聚合多个分类或回归模型（可以分阶段来做）

from sklearn.linear_model import LogisticRegression
from sklearn.neighbors import KNeighborsClassifier
from sklearn.tree import DecisionTreeClassifier
import pandas as pd

# model1
model1 = DecisionTreeClassifier(random_state=1)
test_pred1, train_pred1 = Stacking()
train_pred1 = pd.DataFrame(train_pred1)
test_pred1 = pd.DataFrame(test_pred1)

# model2
model2 = KNeighborsClassifier()
test_pred2, train_pred2 = Stacking()
train_pred2 = pd.DataFrame(train_pred2)
test_pred2 = pd.DataFrame(test_pred2)

# to obtain the result
df = pd.concat([train_pred1, train_pred2], axis=1)
df_test = pd.concat([test_pred1, test_pred2], axis=1)
model = LogisticRegression(random_state=1)
model.fit(df, y_train)
model.score(df_test, y_test)

bagging

(基于bagging算法：Bagging meta-estimator, Random forest)
the idea behind bagging is combining the results of multiple models (for instance, all decision trees) to get a generalized result.
the models run in parallel and are independent of each other.
训练多个分类器取平均

boosting

(基于boosting算法：Adaboost, GBM, XGBM, Light GBM, CatBoost)
Motivation: if a data point is incorrectly predicted by the first model, and then the next (probably all models), will combining the predictinos provide better results?

Definition: Boosting is a sequential process, where each subsequent model attempts to correct the errors of the previous model. The succeeding models are dependent on the previous model.
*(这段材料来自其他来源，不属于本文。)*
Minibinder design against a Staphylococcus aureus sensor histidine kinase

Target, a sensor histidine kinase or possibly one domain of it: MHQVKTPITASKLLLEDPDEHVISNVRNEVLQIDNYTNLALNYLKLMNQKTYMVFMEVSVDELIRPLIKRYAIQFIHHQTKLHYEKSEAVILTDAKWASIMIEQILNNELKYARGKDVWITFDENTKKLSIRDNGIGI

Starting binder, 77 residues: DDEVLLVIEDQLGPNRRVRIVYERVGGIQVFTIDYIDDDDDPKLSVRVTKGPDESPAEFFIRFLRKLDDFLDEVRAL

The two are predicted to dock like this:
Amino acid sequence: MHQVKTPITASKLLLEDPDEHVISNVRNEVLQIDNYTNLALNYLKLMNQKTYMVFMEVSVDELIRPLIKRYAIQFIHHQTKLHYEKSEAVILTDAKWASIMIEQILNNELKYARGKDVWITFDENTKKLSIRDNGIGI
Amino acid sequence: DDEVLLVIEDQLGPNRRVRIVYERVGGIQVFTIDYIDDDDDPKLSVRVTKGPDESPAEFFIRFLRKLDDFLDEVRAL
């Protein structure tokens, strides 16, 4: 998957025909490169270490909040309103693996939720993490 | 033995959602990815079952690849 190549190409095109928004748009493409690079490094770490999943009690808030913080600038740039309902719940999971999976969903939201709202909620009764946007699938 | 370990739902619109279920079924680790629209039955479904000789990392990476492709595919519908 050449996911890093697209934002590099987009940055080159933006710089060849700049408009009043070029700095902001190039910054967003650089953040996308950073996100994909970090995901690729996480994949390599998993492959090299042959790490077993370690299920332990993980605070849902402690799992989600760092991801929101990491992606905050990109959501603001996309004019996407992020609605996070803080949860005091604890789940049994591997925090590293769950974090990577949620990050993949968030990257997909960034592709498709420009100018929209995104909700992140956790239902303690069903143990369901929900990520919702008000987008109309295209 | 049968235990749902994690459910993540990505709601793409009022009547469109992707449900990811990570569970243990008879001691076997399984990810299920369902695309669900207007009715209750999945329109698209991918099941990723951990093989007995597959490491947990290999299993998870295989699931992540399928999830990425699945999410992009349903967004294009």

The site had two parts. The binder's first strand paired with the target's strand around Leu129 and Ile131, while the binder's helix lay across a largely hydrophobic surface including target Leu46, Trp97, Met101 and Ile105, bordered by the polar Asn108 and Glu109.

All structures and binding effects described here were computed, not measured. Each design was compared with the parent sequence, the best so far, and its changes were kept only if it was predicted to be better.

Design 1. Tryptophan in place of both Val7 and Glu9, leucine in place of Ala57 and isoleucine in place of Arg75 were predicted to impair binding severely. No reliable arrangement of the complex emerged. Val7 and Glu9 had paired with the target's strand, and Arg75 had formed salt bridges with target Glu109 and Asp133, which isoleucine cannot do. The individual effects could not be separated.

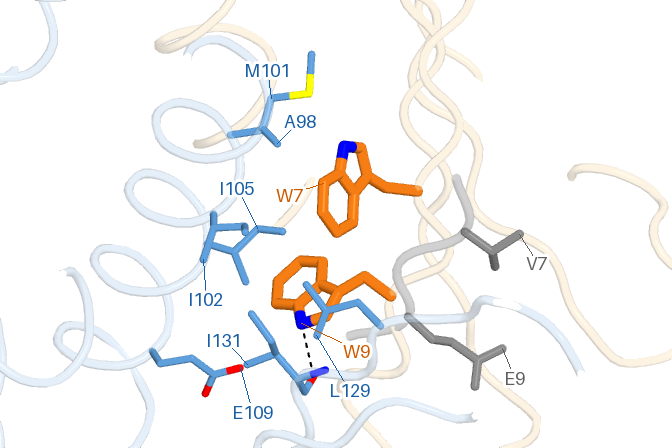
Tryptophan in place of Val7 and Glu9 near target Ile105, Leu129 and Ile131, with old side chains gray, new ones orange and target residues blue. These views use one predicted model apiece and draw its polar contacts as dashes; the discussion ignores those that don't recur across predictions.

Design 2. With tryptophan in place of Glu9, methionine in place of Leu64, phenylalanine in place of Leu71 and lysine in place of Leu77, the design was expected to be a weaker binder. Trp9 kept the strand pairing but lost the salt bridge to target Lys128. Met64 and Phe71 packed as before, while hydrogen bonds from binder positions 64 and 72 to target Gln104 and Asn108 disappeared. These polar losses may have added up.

通过集成式的方式来提高模型的稳定性，好比多买几只股票来降低风险；
利用样本训练多个模型，利用每个样本进行预测，然后得出最终预测结果（模型间可并行进行预算，最后进行平均之类的计算方式进行预测）
从弱学习器开始加强，通过加权来进行训练
使方差或标准差小：假设有N个模型，每个模型在预测时的方差为u^2, 则通过N个模型一起预测时的方差是（平均）：u^2/N
基于第一次的训练结果集训进行
XGBoost优势：
1. 算法可以并行，训练效率高；
2. 比起其他算法，实际效果好；
3. 可控参数多，可以灵活调整

Bagging VS Boosting

Bagging: leverages unstable base learners that are weak because of overfitting
Boosting: leverages stable base learners that are weak because of underfitting
XGBoost学习路径：
1. 如何构造目标函数（目标函数不清晰
2. 目标函数直接优化难，如何近似？
3. 如何把树的结构引入到目标函数？
4. 仍然难优化，使用贪心算法？